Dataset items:

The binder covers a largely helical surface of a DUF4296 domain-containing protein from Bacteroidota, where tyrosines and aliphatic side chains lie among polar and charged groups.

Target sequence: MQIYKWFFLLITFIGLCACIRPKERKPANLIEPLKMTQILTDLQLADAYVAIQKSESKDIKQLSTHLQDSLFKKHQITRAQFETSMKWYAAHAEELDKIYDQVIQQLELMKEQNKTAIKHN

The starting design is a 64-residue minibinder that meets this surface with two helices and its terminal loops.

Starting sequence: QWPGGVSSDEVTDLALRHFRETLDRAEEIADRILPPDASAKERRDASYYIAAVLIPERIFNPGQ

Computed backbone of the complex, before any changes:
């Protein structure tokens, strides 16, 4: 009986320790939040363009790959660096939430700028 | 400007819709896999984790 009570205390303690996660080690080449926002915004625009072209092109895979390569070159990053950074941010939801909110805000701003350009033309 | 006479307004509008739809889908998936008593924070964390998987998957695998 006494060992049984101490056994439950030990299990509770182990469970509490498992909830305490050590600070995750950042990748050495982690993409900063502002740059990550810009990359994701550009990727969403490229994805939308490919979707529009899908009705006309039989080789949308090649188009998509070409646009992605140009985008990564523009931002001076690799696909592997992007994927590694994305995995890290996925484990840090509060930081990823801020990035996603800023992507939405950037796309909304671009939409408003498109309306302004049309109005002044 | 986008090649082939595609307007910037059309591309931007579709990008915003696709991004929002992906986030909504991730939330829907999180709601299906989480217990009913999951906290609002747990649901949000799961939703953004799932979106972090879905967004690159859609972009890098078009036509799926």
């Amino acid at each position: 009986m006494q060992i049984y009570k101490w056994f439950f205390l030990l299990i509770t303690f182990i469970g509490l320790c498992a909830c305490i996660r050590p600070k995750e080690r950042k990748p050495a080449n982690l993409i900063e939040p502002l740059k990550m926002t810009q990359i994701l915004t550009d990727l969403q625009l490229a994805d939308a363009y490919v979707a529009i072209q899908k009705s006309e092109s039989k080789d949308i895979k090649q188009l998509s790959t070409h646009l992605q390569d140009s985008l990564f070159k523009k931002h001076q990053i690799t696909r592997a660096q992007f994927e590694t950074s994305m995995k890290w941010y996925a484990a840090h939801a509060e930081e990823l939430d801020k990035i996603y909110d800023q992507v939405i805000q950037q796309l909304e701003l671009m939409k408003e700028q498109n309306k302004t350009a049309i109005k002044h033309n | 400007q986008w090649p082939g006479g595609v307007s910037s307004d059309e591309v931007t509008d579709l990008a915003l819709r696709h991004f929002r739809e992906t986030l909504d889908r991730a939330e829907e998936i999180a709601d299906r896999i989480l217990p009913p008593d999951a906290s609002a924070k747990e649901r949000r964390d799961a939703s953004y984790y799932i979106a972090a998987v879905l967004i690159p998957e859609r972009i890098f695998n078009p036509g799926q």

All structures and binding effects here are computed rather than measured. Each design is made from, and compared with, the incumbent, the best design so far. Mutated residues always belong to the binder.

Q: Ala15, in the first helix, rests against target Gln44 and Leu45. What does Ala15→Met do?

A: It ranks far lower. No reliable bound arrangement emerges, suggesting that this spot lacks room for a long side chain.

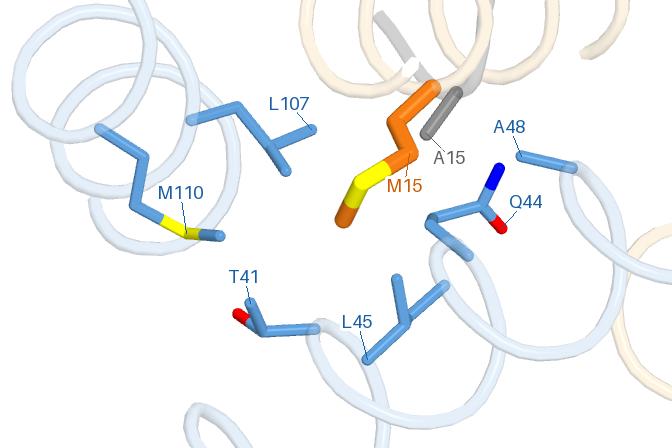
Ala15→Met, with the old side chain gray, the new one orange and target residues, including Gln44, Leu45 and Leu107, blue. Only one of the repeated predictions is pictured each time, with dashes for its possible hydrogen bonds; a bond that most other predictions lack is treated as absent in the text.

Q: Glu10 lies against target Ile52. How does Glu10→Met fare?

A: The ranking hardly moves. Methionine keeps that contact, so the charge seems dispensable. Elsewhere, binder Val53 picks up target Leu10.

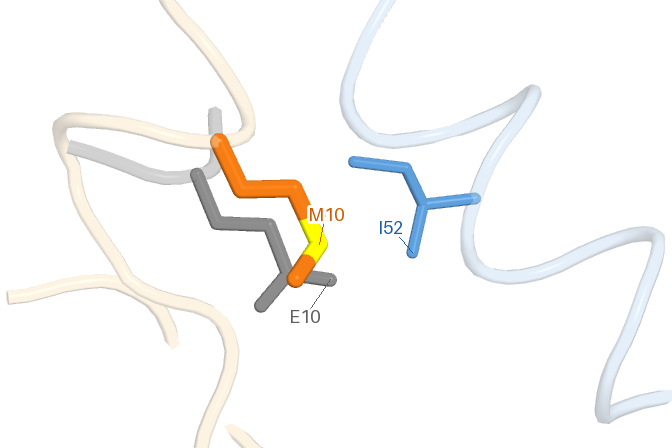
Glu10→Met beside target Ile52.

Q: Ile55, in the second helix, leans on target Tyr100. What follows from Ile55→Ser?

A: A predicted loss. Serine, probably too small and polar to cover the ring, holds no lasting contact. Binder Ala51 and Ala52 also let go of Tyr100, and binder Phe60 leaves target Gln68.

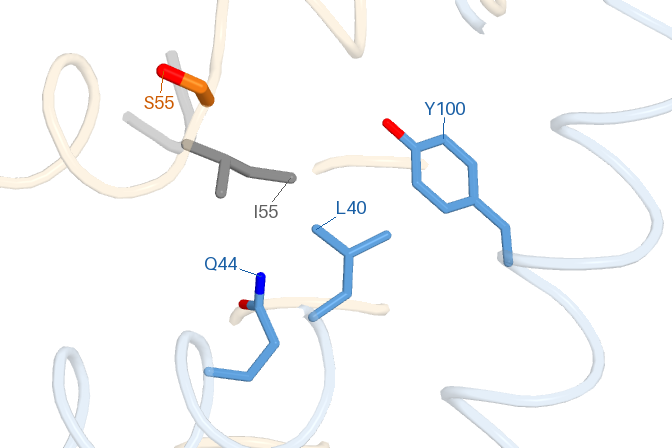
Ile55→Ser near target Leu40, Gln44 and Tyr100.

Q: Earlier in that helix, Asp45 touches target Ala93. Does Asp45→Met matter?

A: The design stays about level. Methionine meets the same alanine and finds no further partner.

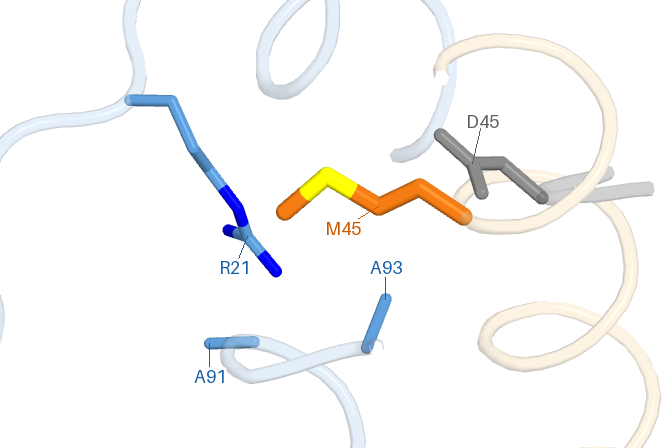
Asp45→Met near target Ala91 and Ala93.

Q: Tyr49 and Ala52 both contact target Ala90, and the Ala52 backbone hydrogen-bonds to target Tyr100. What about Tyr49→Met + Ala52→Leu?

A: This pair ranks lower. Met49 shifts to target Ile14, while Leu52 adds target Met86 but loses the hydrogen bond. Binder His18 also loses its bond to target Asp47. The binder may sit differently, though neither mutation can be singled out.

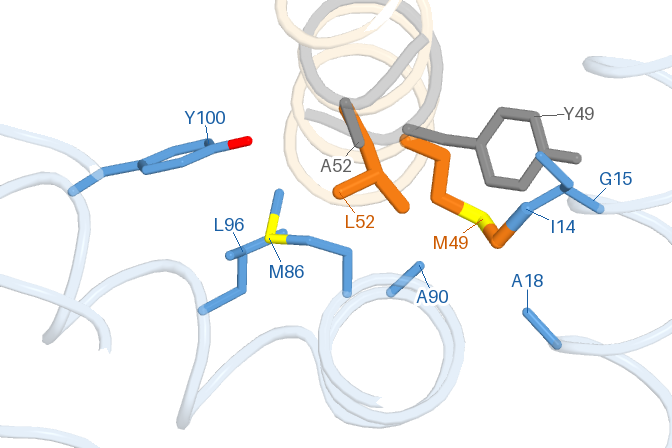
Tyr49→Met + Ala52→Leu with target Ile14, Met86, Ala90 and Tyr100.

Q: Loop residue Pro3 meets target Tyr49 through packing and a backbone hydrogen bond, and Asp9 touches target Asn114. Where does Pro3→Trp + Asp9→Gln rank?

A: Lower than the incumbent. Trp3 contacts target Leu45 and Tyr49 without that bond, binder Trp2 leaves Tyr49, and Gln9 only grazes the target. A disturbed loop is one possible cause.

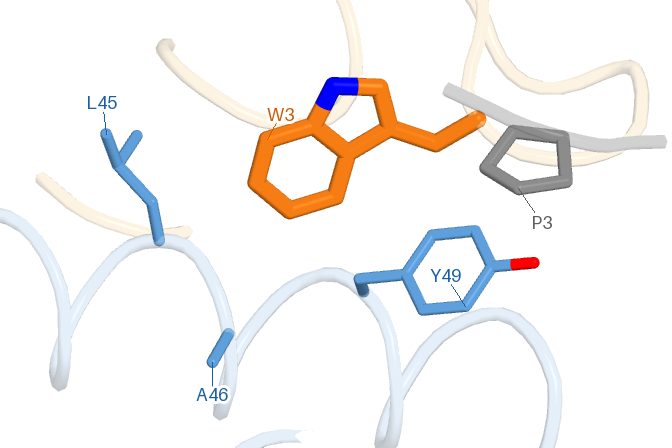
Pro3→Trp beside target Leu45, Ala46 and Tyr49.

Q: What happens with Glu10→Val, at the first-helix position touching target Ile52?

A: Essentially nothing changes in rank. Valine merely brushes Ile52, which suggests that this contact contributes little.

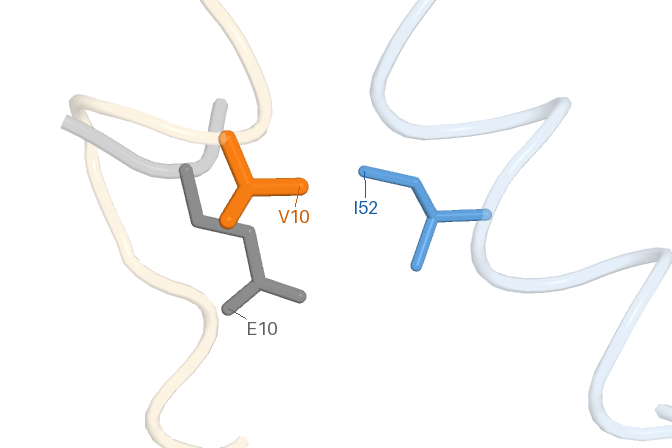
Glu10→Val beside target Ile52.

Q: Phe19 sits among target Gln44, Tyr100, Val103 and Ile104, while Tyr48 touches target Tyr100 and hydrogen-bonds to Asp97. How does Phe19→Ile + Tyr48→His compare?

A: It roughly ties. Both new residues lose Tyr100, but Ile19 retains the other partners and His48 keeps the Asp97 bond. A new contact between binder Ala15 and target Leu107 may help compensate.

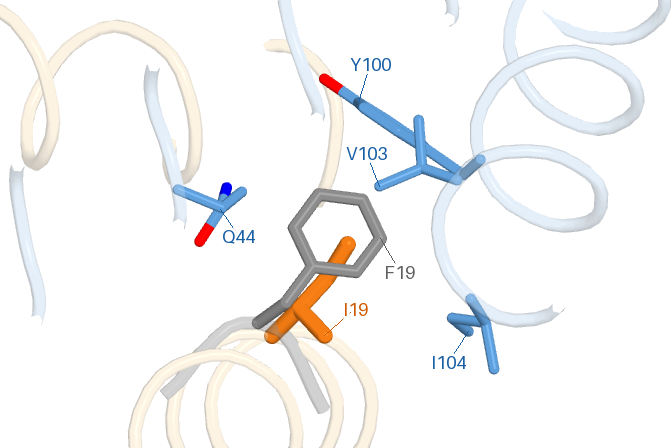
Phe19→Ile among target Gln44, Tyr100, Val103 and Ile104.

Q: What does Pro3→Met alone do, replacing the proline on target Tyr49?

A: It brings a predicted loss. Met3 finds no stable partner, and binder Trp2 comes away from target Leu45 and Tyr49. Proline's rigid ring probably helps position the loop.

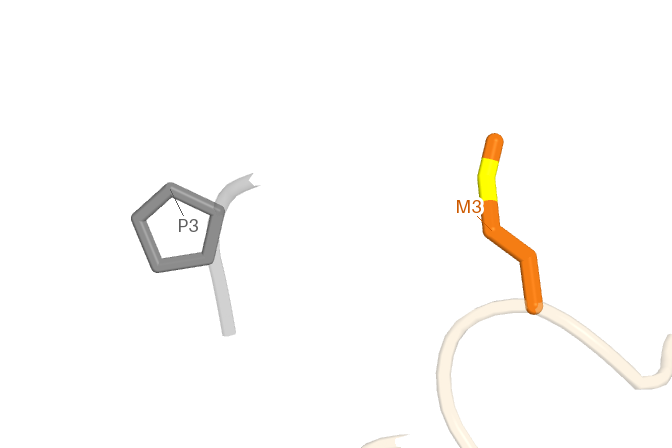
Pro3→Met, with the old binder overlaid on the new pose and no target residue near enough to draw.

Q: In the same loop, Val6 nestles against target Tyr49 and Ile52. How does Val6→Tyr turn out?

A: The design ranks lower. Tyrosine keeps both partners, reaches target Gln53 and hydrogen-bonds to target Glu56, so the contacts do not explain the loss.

• [PROBLEM TO SOLVE]:
An exact copy of the lines above from the one with "Q: Tyr49 and" up to and including the one with "Glu10→Val beside target Ile52." is required; reproduce only those lines, omitting all pictures.

• [SOLVED EXERCISE]:
Q: Tyr49 and Ala52 both contact target Ala90, and the Ala52 backbone hydrogen-bonds to target Tyr100. What about Tyr49→Met + Ala52→Leu?

A: This pair ranks lower. Met49 shifts to target Ile14, while Leu52 adds target Met86 but loses the hydrogen bond. Binder His18 also loses its bond to target Asp47. The binder may sit differently, though neither mutation can be singled out.

Tyr49→Met + Ala52→Leu with target Ile14, Met86, Ala90 and Tyr100.

Q: Loop residue Pro3 meets target Tyr49 through packing and a backbone hydrogen bond, and Asp9 touches target Asn114. Where does Pro3→Trp + Asp9→Gln rank?

A: Lower than the incumbent. Trp3 contacts target Leu45 and Tyr49 without that bond, binder Trp2 leaves Tyr49, and Gln9 only grazes the target. A disturbed loop is one possible cause.

Pro3→Trp beside target Leu45, Ala46 and Tyr49.

Q: What happens with Glu10→Val, at the first-helix position touching target Ile52?

A: Essentially nothing changes in rank. Valine merely brushes Ile52, which suggests that this contact contributes little.

Glu10→Val beside target Ile52.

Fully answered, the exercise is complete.